Find the line with "Biochemist: The first" in the data below. Repeat it and every line after it exactly, but not the pictures.
Start of Information given
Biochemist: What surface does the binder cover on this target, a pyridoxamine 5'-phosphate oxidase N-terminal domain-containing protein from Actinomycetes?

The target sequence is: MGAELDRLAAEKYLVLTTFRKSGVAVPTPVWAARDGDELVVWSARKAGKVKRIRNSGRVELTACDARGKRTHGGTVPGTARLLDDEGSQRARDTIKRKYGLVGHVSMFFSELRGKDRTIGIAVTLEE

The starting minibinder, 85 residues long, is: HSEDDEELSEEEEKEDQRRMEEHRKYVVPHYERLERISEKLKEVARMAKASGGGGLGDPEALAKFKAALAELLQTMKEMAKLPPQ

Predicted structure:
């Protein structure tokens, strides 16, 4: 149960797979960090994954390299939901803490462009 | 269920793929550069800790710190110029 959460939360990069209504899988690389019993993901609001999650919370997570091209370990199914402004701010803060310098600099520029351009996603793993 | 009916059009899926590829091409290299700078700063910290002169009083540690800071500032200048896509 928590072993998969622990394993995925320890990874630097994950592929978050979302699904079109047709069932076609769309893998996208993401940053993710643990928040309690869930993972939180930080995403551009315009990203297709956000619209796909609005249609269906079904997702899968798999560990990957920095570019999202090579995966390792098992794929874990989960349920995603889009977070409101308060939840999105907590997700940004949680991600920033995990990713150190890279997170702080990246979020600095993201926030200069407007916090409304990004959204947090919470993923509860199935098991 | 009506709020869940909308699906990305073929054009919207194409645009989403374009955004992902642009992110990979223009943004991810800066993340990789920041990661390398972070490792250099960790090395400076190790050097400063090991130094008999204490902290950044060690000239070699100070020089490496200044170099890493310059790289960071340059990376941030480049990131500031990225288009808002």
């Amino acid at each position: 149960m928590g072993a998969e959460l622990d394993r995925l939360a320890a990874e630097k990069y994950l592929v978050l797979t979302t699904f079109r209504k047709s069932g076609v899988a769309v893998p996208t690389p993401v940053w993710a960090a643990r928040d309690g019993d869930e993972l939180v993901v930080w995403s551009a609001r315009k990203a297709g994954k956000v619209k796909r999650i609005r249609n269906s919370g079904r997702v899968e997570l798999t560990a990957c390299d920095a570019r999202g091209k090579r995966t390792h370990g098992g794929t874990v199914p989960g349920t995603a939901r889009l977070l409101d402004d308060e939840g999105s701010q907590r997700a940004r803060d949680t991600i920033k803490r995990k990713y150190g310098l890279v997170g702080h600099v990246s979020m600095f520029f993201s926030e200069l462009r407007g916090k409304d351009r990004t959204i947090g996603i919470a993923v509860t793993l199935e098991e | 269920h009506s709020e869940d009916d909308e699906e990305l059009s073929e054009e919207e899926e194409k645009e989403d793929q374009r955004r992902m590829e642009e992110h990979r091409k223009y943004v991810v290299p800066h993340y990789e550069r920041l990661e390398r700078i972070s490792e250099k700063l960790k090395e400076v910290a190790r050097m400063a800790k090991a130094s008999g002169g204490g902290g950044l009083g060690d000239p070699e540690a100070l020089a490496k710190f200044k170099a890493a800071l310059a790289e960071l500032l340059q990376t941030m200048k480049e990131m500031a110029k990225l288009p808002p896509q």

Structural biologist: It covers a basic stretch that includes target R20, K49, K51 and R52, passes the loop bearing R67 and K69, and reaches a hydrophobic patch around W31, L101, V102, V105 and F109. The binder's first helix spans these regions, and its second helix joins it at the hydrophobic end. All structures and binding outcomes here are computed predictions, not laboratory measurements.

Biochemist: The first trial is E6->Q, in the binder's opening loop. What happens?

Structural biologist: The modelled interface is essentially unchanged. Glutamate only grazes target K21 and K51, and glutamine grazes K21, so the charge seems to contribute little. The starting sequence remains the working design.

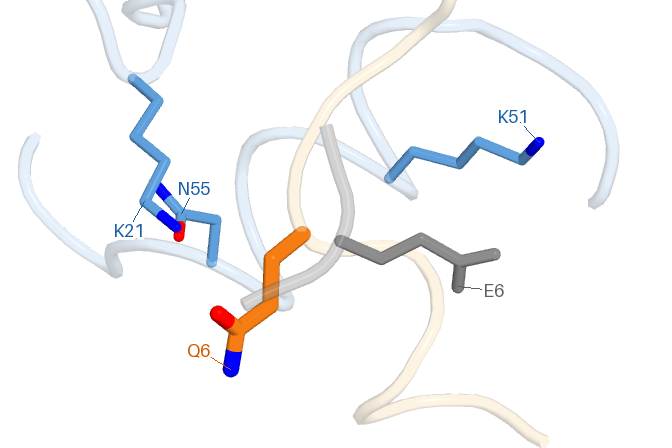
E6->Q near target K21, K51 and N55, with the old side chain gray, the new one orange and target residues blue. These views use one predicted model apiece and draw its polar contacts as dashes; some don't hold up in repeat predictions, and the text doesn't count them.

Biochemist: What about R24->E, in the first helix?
End of Information given
• _Task solution_:
Biochemist: The first trial is E6->Q, in the binder's opening loop. What happens?

Structural biologist: The modelled interface is essentially unchanged. Glutamate only grazes target K21 and K51, and glutamine grazes K21, so the charge seems to contribute little. The starting sequence remains the working design.

E6->Q near target K21, K51 and N55, with the old side chain gray, the new one orange and target residues blue. These views use one predicted model apiece and draw its polar contacts as dashes; some don't hold up in repeat predictions, and the text doesn't count them.

Biochemist: What about R24->E, in the first helix?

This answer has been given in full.